(EXCERPTED DATA)
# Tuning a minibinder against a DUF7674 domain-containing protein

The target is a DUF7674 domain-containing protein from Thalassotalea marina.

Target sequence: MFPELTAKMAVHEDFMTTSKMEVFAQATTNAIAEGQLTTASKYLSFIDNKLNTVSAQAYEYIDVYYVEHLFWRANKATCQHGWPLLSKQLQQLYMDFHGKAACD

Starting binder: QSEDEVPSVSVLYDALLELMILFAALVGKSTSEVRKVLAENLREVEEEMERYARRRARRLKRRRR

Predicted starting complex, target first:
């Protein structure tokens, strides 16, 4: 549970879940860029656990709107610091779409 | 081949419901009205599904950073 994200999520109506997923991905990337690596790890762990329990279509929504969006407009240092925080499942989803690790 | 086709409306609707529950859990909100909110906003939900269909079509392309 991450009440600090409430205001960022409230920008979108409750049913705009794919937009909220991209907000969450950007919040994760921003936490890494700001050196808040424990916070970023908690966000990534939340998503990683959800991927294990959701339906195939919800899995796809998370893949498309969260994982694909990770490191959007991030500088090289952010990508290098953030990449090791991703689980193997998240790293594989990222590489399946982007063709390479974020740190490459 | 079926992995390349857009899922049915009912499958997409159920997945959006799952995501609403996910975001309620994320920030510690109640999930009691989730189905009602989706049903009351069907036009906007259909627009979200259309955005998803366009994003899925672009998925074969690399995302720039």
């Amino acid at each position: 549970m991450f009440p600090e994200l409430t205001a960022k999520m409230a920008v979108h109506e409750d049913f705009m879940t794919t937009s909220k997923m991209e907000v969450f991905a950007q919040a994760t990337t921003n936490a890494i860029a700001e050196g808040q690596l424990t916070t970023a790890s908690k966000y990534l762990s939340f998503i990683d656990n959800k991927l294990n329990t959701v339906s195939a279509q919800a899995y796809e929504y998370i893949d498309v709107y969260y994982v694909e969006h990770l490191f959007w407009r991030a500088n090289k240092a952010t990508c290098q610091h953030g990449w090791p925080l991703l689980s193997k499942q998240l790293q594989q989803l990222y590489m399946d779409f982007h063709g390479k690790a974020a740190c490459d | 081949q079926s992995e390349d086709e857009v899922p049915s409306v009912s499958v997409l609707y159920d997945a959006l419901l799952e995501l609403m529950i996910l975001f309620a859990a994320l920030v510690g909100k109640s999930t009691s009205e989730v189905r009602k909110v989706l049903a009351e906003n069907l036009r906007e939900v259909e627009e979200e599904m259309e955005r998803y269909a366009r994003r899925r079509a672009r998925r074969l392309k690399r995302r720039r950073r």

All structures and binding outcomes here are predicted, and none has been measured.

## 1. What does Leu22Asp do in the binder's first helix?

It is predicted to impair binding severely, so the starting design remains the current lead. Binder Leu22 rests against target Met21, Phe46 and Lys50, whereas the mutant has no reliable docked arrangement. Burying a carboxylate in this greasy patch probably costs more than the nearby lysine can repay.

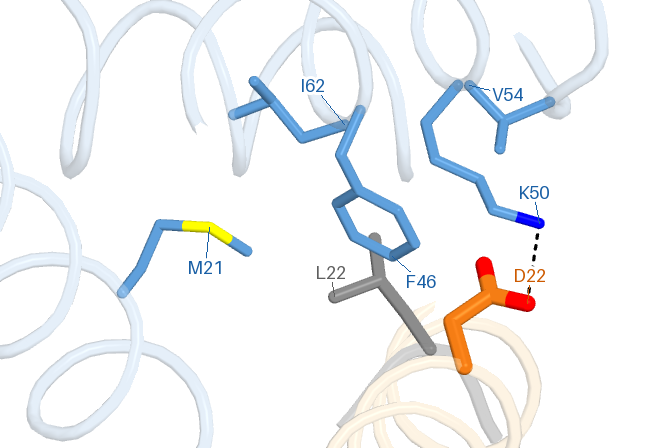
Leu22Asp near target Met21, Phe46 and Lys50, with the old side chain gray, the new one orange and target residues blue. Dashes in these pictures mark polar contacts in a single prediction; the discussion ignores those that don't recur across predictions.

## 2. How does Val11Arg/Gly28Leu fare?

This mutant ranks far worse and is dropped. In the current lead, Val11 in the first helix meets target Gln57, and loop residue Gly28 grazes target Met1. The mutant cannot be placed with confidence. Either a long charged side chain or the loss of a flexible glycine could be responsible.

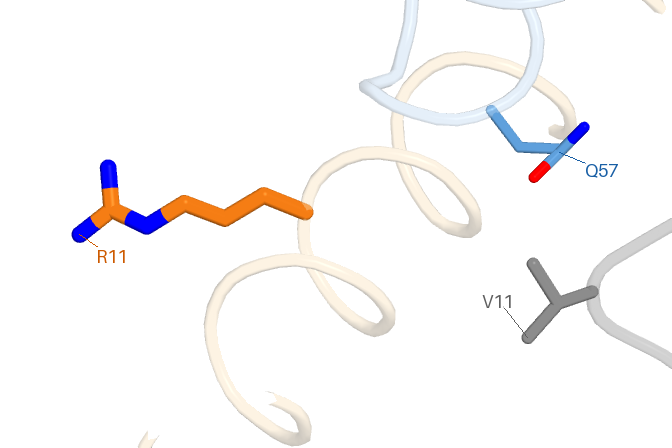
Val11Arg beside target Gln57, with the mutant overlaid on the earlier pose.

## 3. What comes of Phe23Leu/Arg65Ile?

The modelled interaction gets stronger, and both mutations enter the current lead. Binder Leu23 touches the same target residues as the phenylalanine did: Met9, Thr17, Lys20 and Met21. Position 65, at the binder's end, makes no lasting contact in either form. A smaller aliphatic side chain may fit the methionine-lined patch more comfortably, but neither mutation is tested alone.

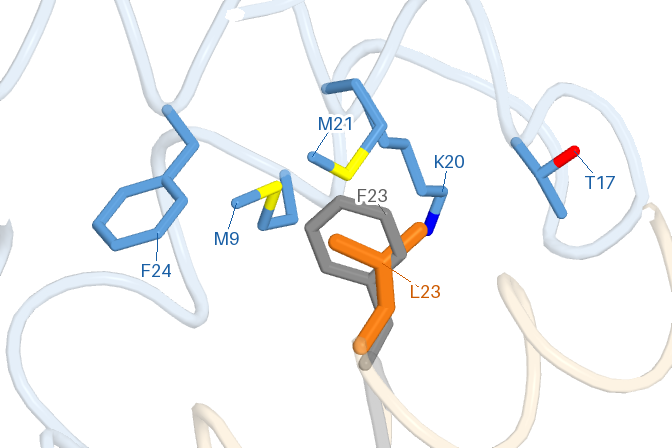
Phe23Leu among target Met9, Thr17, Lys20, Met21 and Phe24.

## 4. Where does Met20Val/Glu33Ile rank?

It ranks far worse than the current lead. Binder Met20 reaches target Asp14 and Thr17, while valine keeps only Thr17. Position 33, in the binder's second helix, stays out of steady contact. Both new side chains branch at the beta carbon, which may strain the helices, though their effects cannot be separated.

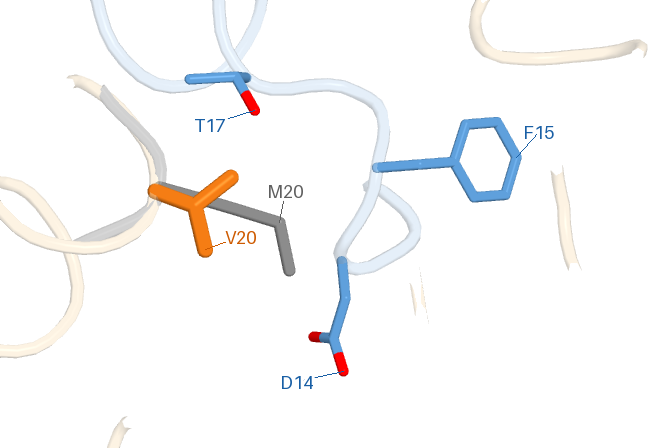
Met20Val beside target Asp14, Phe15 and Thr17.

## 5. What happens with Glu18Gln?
(End EXCERPTED DATA)
§ **EXERCISE GOAL**
From the entries above, restate word for word the lines from the line containing "The target is" to the line containing "Predicted starting complex, target", both ends included, and nothing more.

§ **RESULT**
The target is a DUF7674 domain-containing protein from Thalassotalea marina.

Target sequence: MFPELTAKMAVHEDFMTTSKMEVFAQATTNAIAEGQLTTASKYLSFIDNKLNTVSAQAYEYIDVYYVEHLFWRANKATCQHGWPLLSKQLQQLYMDFHGKAACD

Starting binder: QSEDEVPSVSVLYDALLELMILFAALVGKSTSEVRKVLAENLREVEEEMERYARRRARRLKRRRR

Predicted starting complex, target first:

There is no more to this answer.